A recently discovered receptor that functions to control the movement of immune cells through the central nervous system barriers may hold the key to treating multiple sclerosis. Researchers at Cornell University have shown how the A2A adenosine receptor acts as a gateway on the blood-brain barrier cells, allowing the immune cells to enter the brain and attack the myelin sheath surrounding nerve cells. This eventually results in the havoc that is typically seen in people suffering from MS.

The blood-brain barrier is composed of specialized cells that prevent certain substances and compounds from traveling from the bloodstream and into the brain. According to Margaret Bynoe, associate professor of immunology at the Cornell’s College of Veterinary Medicine and the senior author of the said study, “We found that expression of this A2A adenosine receptor is important for regulating the entry of cells into the brain; whereby its activation allows immune cell entry and its inhibition blocks entry.”

In the said study, Cornell researchers used mice where the A2A adenosine receptor was removed and then was infused with normal immune cells coming from wild-type mice expressing the A2A adenosine receptor. This led to chimeric mice expressing the A2A adenosine receptor on immune cells but not on the blood-brain barrier cells. Without the A2A adenosine receptor on the blood-brain barrier cells, the normal immune cells were not able to effectively infiltrate into the central nervous system, thereby protecting the mice that only led to them developing less-severe symptoms of a disease similar to MS.

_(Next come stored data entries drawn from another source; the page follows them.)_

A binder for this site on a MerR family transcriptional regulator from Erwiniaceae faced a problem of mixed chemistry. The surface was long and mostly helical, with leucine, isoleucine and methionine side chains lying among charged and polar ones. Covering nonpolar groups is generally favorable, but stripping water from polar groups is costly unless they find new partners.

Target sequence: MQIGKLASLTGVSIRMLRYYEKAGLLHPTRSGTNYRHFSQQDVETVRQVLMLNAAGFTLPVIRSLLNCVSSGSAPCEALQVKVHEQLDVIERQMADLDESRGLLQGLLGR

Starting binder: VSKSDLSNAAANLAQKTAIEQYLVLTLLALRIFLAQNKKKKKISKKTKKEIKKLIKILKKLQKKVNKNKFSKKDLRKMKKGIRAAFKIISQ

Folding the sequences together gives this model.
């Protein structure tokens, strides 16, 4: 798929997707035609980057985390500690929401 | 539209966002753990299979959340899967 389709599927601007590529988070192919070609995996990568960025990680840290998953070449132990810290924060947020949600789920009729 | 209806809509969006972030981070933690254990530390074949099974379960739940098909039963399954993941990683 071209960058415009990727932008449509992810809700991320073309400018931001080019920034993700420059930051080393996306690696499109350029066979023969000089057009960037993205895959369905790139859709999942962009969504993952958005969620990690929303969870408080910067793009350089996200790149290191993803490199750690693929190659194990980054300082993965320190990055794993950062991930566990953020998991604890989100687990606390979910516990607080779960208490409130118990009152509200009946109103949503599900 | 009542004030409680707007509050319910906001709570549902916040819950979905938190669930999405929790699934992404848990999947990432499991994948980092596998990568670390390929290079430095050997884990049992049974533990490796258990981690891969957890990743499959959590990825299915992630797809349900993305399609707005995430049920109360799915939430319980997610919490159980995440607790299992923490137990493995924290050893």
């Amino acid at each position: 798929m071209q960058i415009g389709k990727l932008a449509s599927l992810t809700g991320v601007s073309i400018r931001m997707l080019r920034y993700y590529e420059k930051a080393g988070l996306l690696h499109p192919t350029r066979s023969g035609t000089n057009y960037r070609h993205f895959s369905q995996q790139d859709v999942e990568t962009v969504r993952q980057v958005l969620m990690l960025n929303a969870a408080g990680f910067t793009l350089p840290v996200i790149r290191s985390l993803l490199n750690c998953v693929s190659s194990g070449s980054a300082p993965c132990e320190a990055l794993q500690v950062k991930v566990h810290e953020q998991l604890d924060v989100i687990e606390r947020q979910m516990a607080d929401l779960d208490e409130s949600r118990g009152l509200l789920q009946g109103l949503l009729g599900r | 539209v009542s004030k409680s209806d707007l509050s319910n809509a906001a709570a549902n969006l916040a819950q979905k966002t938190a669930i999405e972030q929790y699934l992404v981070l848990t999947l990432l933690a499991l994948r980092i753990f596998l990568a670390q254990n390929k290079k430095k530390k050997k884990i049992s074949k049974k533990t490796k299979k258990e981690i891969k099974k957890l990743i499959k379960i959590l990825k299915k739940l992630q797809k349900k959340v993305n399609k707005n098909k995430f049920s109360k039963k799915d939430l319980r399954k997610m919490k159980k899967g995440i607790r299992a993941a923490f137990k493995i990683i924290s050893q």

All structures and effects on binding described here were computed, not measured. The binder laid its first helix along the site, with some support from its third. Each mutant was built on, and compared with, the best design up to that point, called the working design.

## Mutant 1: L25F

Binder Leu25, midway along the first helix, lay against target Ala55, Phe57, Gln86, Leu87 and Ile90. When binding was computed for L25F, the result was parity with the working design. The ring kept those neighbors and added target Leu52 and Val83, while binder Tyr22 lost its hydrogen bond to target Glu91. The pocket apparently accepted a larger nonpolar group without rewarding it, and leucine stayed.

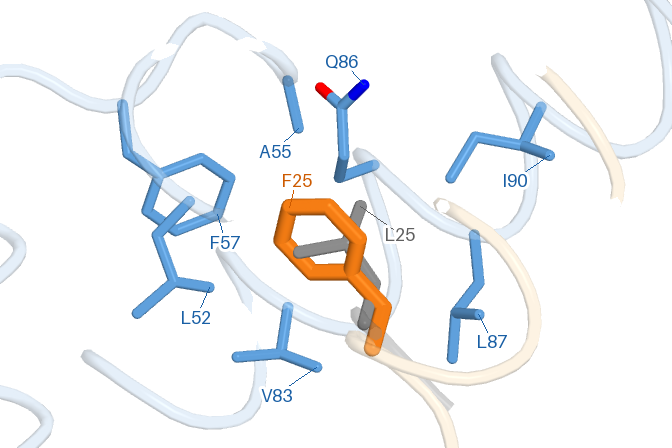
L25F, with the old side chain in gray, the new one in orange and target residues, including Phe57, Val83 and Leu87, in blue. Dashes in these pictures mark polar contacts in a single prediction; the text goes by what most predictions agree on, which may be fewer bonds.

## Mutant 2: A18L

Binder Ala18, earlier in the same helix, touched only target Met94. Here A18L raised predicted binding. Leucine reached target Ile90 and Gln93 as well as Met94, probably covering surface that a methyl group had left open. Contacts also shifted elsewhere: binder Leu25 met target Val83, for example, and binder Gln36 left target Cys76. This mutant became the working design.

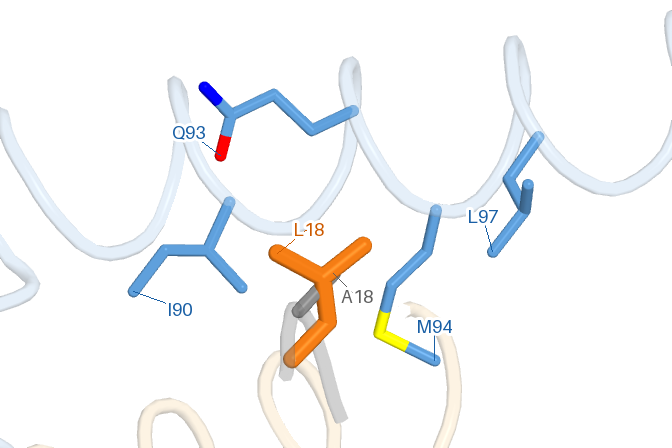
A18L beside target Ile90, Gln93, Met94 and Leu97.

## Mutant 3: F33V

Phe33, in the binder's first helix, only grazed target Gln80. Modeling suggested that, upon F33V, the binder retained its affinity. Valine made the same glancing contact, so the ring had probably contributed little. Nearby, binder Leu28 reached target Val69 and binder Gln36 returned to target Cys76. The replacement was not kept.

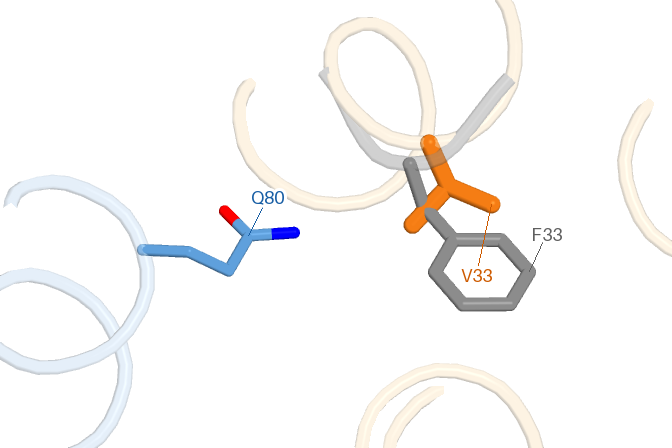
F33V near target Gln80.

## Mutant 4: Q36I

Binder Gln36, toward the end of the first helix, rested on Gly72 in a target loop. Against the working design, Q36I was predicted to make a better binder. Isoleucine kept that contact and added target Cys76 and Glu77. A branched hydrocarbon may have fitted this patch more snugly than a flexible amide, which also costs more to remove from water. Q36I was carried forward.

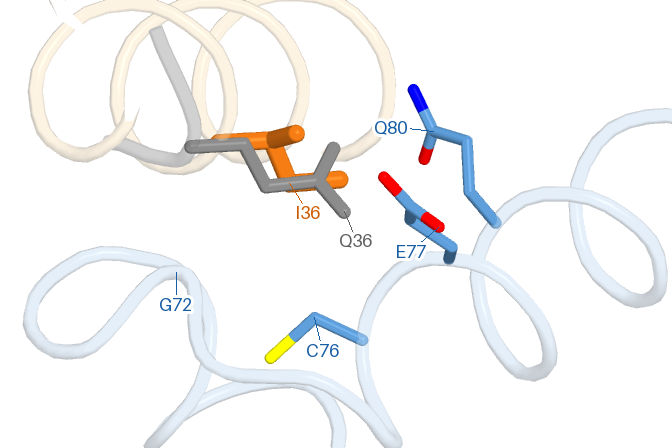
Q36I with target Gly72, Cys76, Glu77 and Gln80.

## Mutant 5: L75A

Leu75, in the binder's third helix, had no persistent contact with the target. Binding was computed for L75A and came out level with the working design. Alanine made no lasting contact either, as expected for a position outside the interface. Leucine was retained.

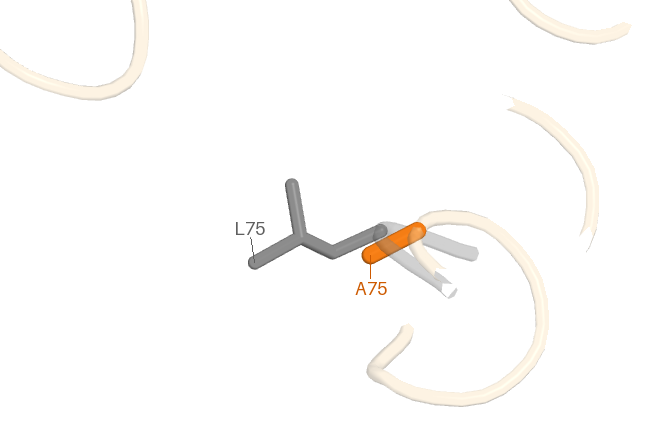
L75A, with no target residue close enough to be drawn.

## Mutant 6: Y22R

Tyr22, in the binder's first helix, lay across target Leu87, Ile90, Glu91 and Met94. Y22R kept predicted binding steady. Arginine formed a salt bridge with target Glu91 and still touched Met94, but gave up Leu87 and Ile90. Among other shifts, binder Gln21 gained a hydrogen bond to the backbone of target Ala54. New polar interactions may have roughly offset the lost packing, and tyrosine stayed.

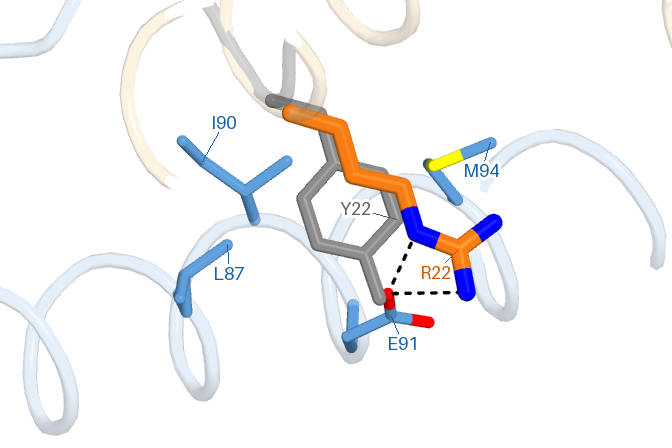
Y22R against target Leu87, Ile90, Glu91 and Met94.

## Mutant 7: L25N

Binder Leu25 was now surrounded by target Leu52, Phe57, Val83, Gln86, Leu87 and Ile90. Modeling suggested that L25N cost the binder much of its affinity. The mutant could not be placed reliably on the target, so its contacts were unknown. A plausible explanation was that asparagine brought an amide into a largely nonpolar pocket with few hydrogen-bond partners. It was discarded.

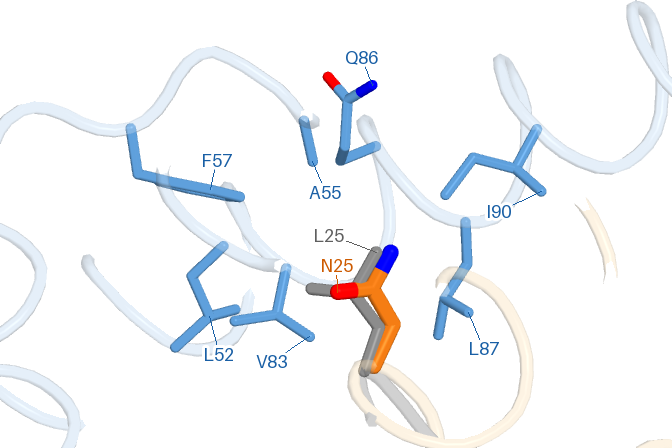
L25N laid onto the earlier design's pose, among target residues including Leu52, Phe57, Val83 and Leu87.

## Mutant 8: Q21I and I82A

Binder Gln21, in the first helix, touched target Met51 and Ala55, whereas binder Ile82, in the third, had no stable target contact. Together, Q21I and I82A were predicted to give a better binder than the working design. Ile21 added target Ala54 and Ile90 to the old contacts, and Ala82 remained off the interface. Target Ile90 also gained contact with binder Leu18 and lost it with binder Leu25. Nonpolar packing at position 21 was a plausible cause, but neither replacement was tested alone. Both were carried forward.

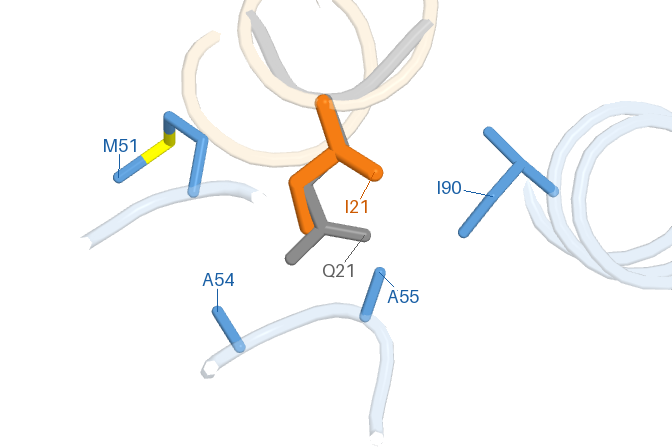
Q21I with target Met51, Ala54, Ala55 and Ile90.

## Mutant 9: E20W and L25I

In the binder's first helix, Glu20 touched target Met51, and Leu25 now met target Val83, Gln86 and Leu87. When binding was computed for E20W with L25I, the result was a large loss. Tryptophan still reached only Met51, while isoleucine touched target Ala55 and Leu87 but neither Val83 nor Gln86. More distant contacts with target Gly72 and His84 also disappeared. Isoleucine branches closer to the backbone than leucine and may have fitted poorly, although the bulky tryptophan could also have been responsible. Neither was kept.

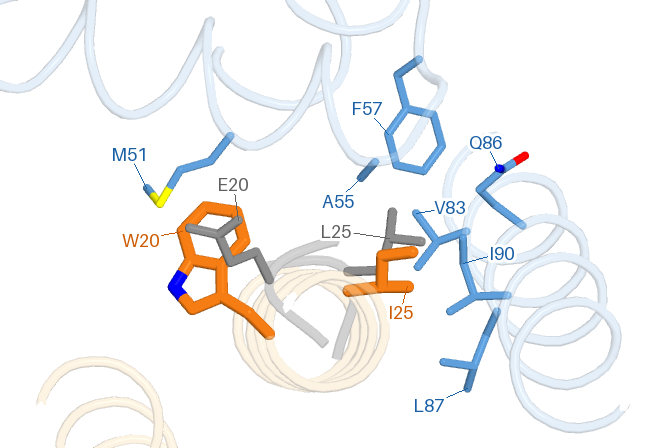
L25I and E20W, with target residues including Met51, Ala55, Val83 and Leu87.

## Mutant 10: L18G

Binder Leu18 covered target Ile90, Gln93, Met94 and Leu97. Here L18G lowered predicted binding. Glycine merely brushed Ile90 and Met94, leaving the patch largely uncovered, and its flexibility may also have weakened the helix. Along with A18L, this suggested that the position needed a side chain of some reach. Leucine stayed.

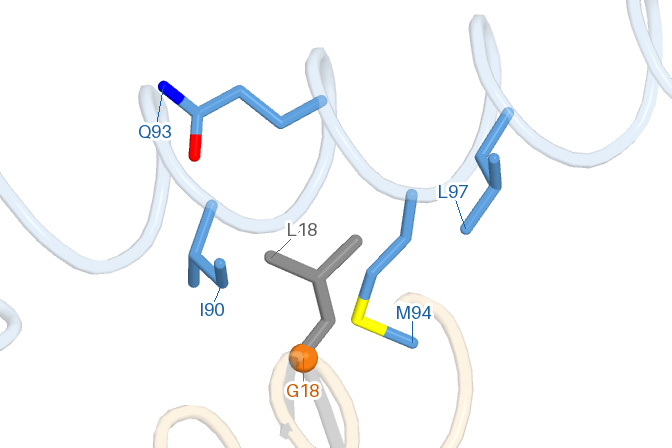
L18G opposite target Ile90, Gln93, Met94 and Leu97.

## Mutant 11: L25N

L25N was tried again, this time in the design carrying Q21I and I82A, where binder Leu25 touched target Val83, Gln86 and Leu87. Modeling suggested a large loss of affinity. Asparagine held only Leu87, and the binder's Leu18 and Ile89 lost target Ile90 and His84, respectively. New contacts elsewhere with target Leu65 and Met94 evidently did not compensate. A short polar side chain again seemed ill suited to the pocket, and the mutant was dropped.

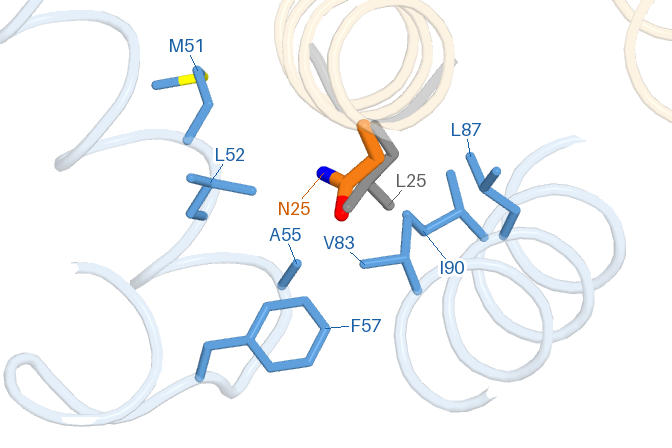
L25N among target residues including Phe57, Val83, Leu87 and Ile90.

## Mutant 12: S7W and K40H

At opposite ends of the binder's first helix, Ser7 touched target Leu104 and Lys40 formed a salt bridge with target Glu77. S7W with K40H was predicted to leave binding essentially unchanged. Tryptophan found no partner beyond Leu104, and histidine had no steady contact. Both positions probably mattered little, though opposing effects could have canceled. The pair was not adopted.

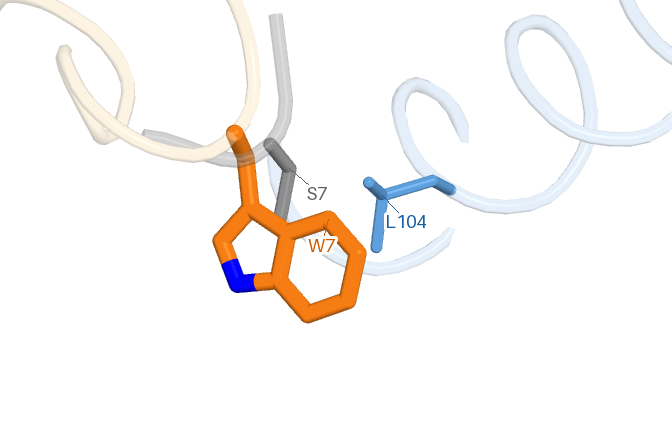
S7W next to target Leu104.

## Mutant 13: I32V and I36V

Bynoe further added, “The absence of the A2A receptor on blood-brain barrier cells is similar to the effect of pharmacologically blocking the receptor with antagonists [drugs], which also protected mice from MS-like disease. The implications of these findings are that, potentially, modulation of this receptor can be beneficial for future treatment of MS.” The findings of the study appeared on the print and online editions of the Journal of Immunology last June 1.